Beyond academia, Dr Nolan regularly contributes economic commentary to national media, including BBC News, BBC Breakfast, and BBC 5 Live. He represents LJMU as a champion for The Pandemic Institute and serves on its Internal Scientific Advisory Panel.
View Dr Steve Nolan's staff profile
Dr Laura Taggart - Post-Doctoral Research Associate
Post-Doctoral Research Associate
Manchester Metropolitan University
Dr Laura Taggart is a Post-Doctoral Research Associate on the CHerPP project, specialising in qualitative methods and the study of cultural value, everyday culture, and heritage practices. She brings experience spanning environmental social science, public sector social research, and the arts, giving her an interdisciplinary perspective on how cultural heritage is encountered and valued in everyday life.
Her doctoral research examined 'Hidden Culture' and food practices, investigating how cultural value is produced, negotiated, and sustained outside formal cultural institutions. Her wider research interests include non-economic approaches to value, power, affect, identity, and questions of social and environmental justice.
On CHerPP, Dr Taggart contributes qualitative research expertise to the project's community engagement and fieldwork strands, supporting the team's work with diverse communities in Liverpool and the City Region.
View Dr Laura Taggart's LinkedIn profile
National Museums Liverpool - Research Partner
Research Partner
National Museums Liverpool
National Museums Liverpool (NML) is CHerPP's lead research partner, providing access, expertise and community networks central to the project's fieldwork.

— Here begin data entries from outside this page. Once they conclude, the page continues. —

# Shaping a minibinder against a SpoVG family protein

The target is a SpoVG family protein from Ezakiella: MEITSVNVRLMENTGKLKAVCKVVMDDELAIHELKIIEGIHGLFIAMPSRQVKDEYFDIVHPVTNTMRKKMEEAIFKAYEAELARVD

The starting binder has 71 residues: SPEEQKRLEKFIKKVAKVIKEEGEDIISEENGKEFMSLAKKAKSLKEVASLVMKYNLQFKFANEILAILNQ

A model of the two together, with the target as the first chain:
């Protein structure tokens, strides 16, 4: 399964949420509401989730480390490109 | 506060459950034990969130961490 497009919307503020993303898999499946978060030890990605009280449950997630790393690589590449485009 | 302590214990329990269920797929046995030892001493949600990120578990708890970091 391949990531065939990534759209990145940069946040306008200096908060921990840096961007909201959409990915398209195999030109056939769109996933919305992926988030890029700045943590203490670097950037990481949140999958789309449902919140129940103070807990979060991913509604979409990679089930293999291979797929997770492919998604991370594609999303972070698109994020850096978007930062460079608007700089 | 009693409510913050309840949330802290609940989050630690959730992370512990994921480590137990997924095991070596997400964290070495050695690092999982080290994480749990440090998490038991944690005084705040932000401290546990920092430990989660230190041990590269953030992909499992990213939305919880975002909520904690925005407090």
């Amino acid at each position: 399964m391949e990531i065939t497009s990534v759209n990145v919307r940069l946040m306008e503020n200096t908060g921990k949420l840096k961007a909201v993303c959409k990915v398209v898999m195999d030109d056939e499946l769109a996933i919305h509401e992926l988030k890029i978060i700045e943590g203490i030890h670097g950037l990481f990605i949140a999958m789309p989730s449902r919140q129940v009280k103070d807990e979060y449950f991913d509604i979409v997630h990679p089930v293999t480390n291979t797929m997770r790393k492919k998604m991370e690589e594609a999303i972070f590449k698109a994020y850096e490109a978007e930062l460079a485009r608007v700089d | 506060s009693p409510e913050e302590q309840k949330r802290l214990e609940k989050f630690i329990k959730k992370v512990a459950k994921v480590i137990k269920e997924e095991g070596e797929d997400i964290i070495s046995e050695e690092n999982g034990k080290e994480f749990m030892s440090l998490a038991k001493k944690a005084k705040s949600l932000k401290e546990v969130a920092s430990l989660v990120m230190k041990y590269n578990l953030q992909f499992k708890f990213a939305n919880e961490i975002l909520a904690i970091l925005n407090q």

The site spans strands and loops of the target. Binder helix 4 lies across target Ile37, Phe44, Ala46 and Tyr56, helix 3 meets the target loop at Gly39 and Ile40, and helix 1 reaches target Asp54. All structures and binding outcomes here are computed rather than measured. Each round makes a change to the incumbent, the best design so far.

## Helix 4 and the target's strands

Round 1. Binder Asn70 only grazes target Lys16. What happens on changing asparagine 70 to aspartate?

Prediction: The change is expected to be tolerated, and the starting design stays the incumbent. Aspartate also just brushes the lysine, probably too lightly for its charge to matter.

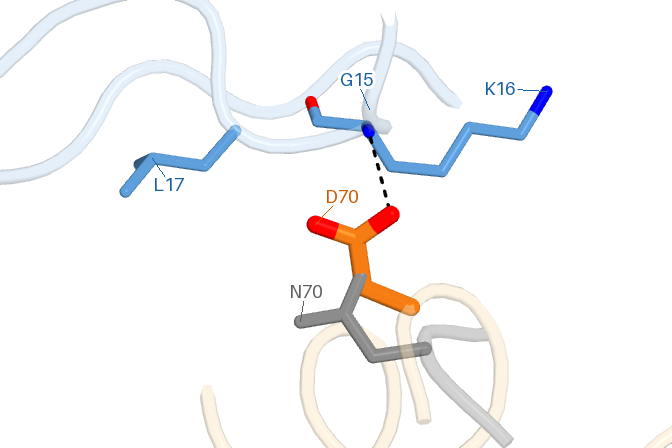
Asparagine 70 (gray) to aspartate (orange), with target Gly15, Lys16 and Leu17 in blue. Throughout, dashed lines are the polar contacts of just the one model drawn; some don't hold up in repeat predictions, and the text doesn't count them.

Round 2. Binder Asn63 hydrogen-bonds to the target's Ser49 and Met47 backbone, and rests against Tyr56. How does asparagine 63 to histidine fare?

The partnership focuses on the Waterfront Transformation Project — a 10-year masterplan reimagining the area between the Royal Albert Dock and Mann Island. The transformation encompasses the International Slavery Museum, the Maritime Museum, Museum of Liverpool, and associated public realm spaces including Canning Dock, a dry dock of deep significance in relation to the city's role in the transatlantic slave trade.
NML have undertaken extensive community engagement work in the design process, giving the CHerPP team a foundation of knowledge about who is actively engaging with these sites and collections. Building on this, CHerPP's contribution is to investigate non-use at a city and regional scale — exploring what benefits people might derive from the transformation project even if they have not, or do not intend to, visit directly, and how those benefits connect with their own heritage practices, memories, and sense of place and identity.